=== REQUIREMENT ===
Any pictures in the records below should be skipped; write out everything else exactly.

──────── THE INPUT ────────

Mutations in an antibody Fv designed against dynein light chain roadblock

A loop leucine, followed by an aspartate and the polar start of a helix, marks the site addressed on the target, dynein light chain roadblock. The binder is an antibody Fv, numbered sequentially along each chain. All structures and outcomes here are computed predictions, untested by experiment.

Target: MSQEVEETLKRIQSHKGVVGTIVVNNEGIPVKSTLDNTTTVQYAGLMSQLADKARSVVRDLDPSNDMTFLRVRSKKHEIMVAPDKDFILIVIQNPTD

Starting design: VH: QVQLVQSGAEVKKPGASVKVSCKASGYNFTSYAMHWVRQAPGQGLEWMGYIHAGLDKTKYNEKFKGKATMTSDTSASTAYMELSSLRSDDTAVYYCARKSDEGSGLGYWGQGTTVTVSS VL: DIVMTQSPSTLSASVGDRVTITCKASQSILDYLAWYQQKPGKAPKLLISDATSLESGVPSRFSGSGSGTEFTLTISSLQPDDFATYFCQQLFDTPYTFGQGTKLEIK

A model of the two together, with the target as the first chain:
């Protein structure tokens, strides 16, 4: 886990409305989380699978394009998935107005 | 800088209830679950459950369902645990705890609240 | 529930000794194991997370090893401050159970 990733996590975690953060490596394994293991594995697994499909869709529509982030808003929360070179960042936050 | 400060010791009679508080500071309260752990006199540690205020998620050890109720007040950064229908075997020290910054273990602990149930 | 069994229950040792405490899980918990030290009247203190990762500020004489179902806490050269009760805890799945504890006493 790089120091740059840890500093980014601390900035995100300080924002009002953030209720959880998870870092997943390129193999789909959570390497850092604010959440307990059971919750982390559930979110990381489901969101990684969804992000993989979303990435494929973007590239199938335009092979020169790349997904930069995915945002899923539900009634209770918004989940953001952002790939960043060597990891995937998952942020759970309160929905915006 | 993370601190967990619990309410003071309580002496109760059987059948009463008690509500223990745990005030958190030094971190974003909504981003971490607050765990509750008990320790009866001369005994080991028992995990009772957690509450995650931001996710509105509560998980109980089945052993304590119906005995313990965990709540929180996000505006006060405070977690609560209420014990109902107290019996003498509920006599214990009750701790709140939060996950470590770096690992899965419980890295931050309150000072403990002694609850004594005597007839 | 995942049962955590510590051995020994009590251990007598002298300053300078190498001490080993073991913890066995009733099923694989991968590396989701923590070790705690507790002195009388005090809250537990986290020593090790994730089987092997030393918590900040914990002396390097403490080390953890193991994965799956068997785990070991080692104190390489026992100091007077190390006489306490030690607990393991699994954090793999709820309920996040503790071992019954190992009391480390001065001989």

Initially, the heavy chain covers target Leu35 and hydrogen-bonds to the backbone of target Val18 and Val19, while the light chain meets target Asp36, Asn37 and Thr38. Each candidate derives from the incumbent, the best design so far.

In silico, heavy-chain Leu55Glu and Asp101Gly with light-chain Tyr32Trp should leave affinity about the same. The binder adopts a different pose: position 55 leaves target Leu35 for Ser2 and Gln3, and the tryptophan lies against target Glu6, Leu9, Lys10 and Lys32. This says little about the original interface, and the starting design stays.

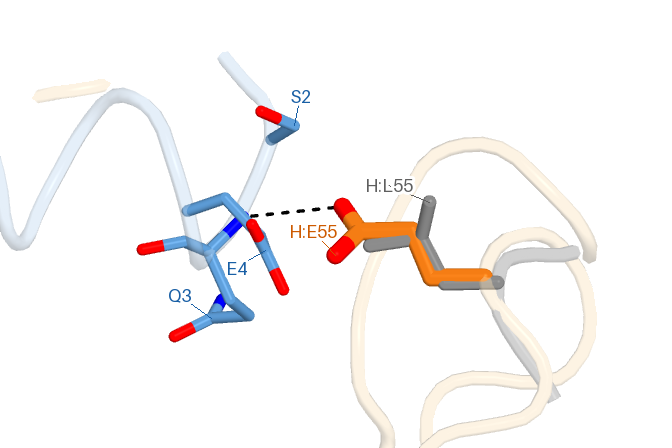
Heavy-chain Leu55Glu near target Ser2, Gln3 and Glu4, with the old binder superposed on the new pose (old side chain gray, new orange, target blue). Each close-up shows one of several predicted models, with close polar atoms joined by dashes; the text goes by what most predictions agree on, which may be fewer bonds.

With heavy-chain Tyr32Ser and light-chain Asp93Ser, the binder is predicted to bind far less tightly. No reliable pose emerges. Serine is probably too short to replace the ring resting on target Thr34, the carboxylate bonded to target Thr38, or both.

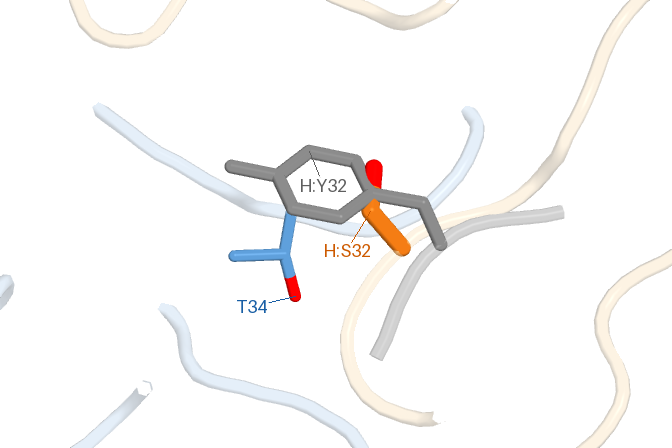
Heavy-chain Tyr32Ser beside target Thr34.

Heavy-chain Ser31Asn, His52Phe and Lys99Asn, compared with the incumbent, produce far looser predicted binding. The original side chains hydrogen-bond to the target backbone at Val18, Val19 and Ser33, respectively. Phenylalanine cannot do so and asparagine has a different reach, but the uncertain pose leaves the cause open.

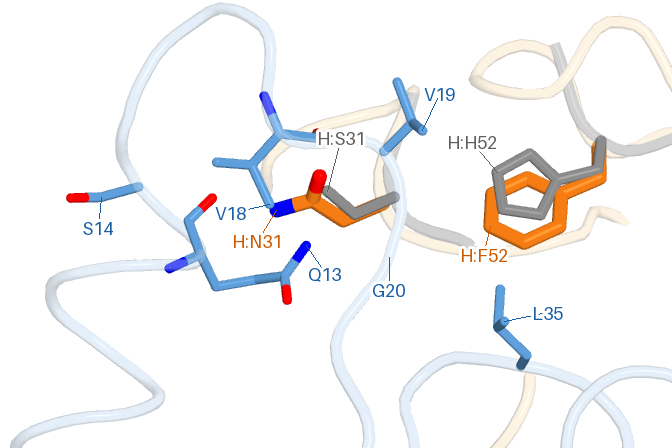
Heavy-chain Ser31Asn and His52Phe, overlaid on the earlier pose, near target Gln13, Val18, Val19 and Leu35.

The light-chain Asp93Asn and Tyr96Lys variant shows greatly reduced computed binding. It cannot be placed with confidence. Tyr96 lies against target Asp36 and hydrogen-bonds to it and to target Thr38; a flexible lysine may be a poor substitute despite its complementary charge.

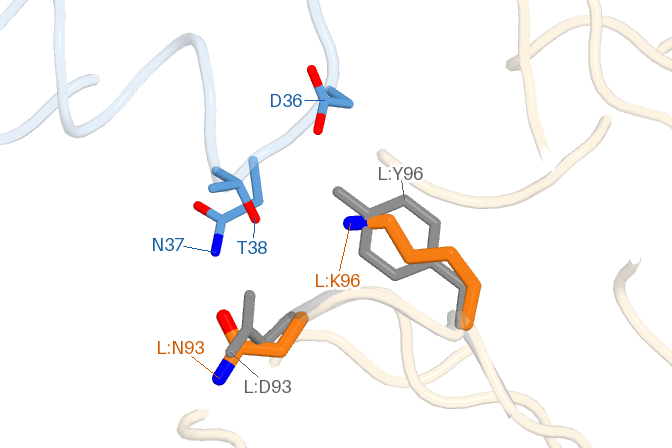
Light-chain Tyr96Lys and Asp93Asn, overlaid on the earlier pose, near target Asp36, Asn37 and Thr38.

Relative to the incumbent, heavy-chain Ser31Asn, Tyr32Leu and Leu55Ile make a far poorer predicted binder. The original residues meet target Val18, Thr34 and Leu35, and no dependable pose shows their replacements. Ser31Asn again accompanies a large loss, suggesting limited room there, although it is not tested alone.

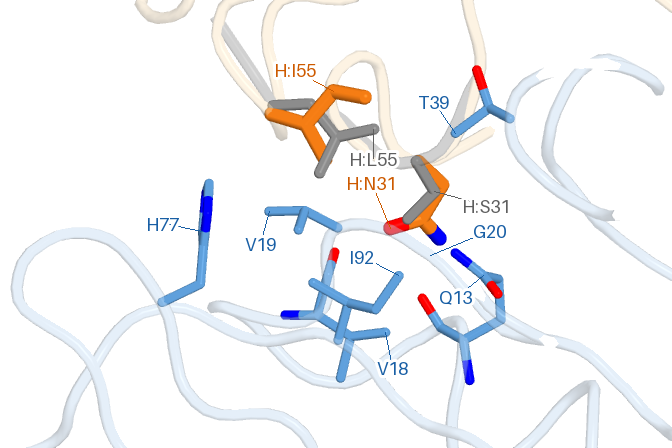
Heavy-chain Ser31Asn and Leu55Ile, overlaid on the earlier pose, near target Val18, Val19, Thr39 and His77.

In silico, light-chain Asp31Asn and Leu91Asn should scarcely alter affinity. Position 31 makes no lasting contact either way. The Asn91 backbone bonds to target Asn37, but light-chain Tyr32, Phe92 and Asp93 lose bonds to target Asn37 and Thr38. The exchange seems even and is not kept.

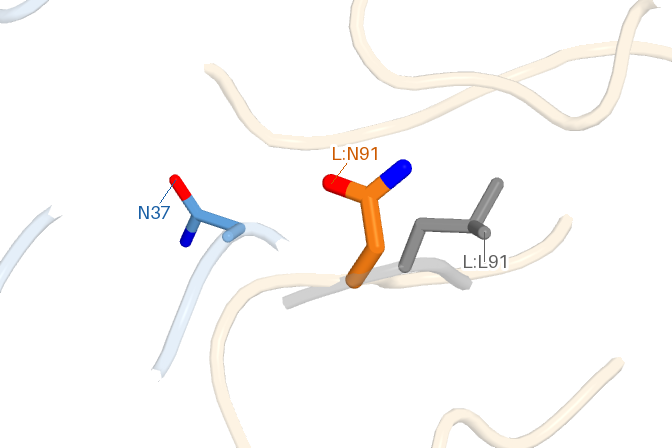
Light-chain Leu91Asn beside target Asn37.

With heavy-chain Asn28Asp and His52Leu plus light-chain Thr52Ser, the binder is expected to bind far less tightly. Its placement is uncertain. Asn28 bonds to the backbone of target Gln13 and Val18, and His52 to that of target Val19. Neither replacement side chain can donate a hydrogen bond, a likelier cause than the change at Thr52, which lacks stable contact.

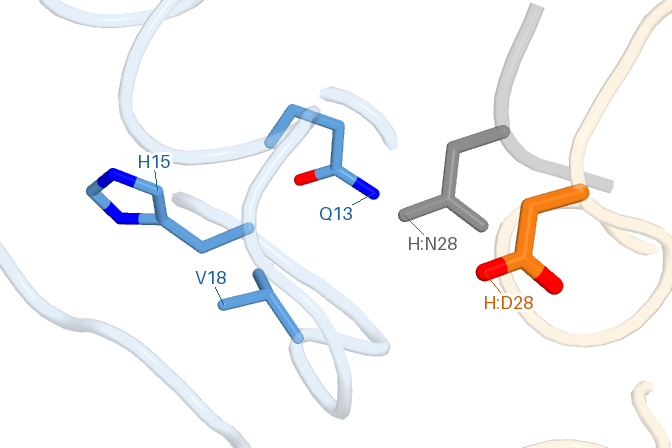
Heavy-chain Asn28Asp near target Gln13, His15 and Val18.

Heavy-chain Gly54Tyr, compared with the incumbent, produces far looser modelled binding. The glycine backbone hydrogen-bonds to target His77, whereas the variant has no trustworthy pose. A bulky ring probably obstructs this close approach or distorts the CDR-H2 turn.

────────

=== TASK OUTPUT ===
Mutations in an antibody Fv designed against dynein light chain roadblock

A loop leucine, followed by an aspartate and the polar start of a helix, marks the site addressed on the target, dynein light chain roadblock. The binder is an antibody Fv, numbered sequentially along each chain. All structures and outcomes here are computed predictions, untested by experiment.

Target: MSQEVEETLKRIQSHKGVVGTIVVNNEGIPVKSTLDNTTTVQYAGLMSQLADKARSVVRDLDPSNDMTFLRVRSKKHEIMVAPDKDFILIVIQNPTD

Starting design: VH: QVQLVQSGAEVKKPGASVKVSCKASGYNFTSYAMHWVRQAPGQGLEWMGYIHAGLDKTKYNEKFKGKATMTSDTSASTAYMELSSLRSDDTAVYYCARKSDEGSGLGYWGQGTTVTVSS VL: DIVMTQSPSTLSASVGDRVTITCKASQSILDYLAWYQQKPGKAPKLLISDATSLESGVPSRFSGSGSGTEFTLTISSLQPDDFATYFCQQLFDTPYTFGQGTKLEIK

A model of the two together, with the target as the first chain:
């Protein structure tokens, strides 16, 4: 886990409305989380699978394009998935107005 | 800088209830679950459950369902645990705890609240 | 529930000794194991997370090893401050159970 990733996590975690953060490596394994293991594995697994499909869709529509982030808003929360070179960042936050 | 400060010791009679508080500071309260752990006199540690205020998620050890109720007040950064229908075997020290910054273990602990149930 | 069994229950040792405490899980918990030290009247203190990762500020004489179902806490050269009760805890799945504890006493 790089120091740059840890500093980014601390900035995100300080924002009002953030209720959880998870870092997943390129193999789909959570390497850092604010959440307990059971919750982390559930979110990381489901969101990684969804992000993989979303990435494929973007590239199938335009092979020169790349997904930069995915945002899923539900009634209770918004989940953001952002790939960043060597990891995937998952942020759970309160929905915006 | 993370601190967990619990309410003071309580002496109760059987059948009463008690509500223990745990005030958190030094971190974003909504981003971490607050765990509750008990320790009866001369005994080991028992995990009772957690509450995650931001996710509105509560998980109980089945052993304590119906005995313990965990709540929180996000505006006060405070977690609560209420014990109902107290019996003498509920006599214990009750701790709140939060996950470590770096690992899965419980890295931050309150000072403990002694609850004594005597007839 | 995942049962955590510590051995020994009590251990007598002298300053300078190498001490080993073991913890066995009733099923694989991968590396989701923590070790705690507790002195009388005090809250537990986290020593090790994730089987092997030393918590900040914990002396390097403490080390953890193991994965799956068997785990070991080692104190390489026992100091007077190390006489306490030690607990393991699994954090793999709820309920996040503790071992019954190992009391480390001065001989």

Initially, the heavy chain covers target Leu35 and hydrogen-bonds to the backbone of target Val18 and Val19, while the light chain meets target Asp36, Asn37 and Thr38. Each candidate derives from the incumbent, the best design so far.

In silico, heavy-chain Leu55Glu and Asp101Gly with light-chain Tyr32Trp should leave affinity about the same. The binder adopts a different pose: position 55 leaves target Leu35 for Ser2 and Gln3, and the tryptophan lies against target Glu6, Leu9, Lys10 and Lys32. This says little about the original interface, and the starting design stays.

Heavy-chain Leu55Glu near target Ser2, Gln3 and Glu4, with the old binder superposed on the new pose (old side chain gray, new orange, target blue). Each close-up shows one of several predicted models, with close polar atoms joined by dashes; the text goes by what most predictions agree on, which may be fewer bonds.

With heavy-chain Tyr32Ser and light-chain Asp93Ser, the binder is predicted to bind far less tightly. No reliable pose emerges. Serine is probably too short to replace the ring resting on target Thr34, the carboxylate bonded to target Thr38, or both.

Heavy-chain Tyr32Ser beside target Thr34.

Heavy-chain Ser31Asn, His52Phe and Lys99Asn, compared with the incumbent, produce far looser predicted binding. The original side chains hydrogen-bond to the target backbone at Val18, Val19 and Ser33, respectively. Phenylalanine cannot do so and asparagine has a different reach, but the uncertain pose leaves the cause open.

Heavy-chain Ser31Asn and His52Phe, overlaid on the earlier pose, near target Gln13, Val18, Val19 and Leu35.

The light-chain Asp93Asn and Tyr96Lys variant shows greatly reduced computed binding. It cannot be placed with confidence. Tyr96 lies against target Asp36 and hydrogen-bonds to it and to target Thr38; a flexible lysine may be a poor substitute despite its complementary charge.

Light-chain Tyr96Lys and Asp93Asn, overlaid on the earlier pose, near target Asp36, Asn37 and Thr38.

Relative to the incumbent, heavy-chain Ser31Asn, Tyr32Leu and Leu55Ile make a far poorer predicted binder. The original residues meet target Val18, Thr34 and Leu35, and no dependable pose shows their replacements. Ser31Asn again accompanies a large loss, suggesting limited room there, although it is not tested alone.

Heavy-chain Ser31Asn and Leu55Ile, overlaid on the earlier pose, near target Val18, Val19, Thr39 and His77.

In silico, light-chain Asp31Asn and Leu91Asn should scarcely alter affinity. Position 31 makes no lasting contact either way. The Asn91 backbone bonds to target Asn37, but light-chain Tyr32, Phe92 and Asp93 lose bonds to target Asn37 and Thr38. The exchange seems even and is not kept.

Light-chain Leu91Asn beside target Asn37.

With heavy-chain Asn28Asp and His52Leu plus light-chain Thr52Ser, the binder is expected to bind far less tightly. Its placement is uncertain. Asn28 bonds to the backbone of target Gln13 and Val18, and His52 to that of target Val19. Neither replacement side chain can donate a hydrogen bond, a likelier cause than the change at Thr52, which lacks stable contact.

Heavy-chain Asn28Asp near target Gln13, His15 and Val18.

Heavy-chain Gly54Tyr, compared with the incumbent, produces far looser modelled binding. The glycine backbone hydrogen-bonds to target His77, whereas the variant has no trustworthy pose. A bulky ring probably obstructs this close approach or distorts the CDR-H2 turn.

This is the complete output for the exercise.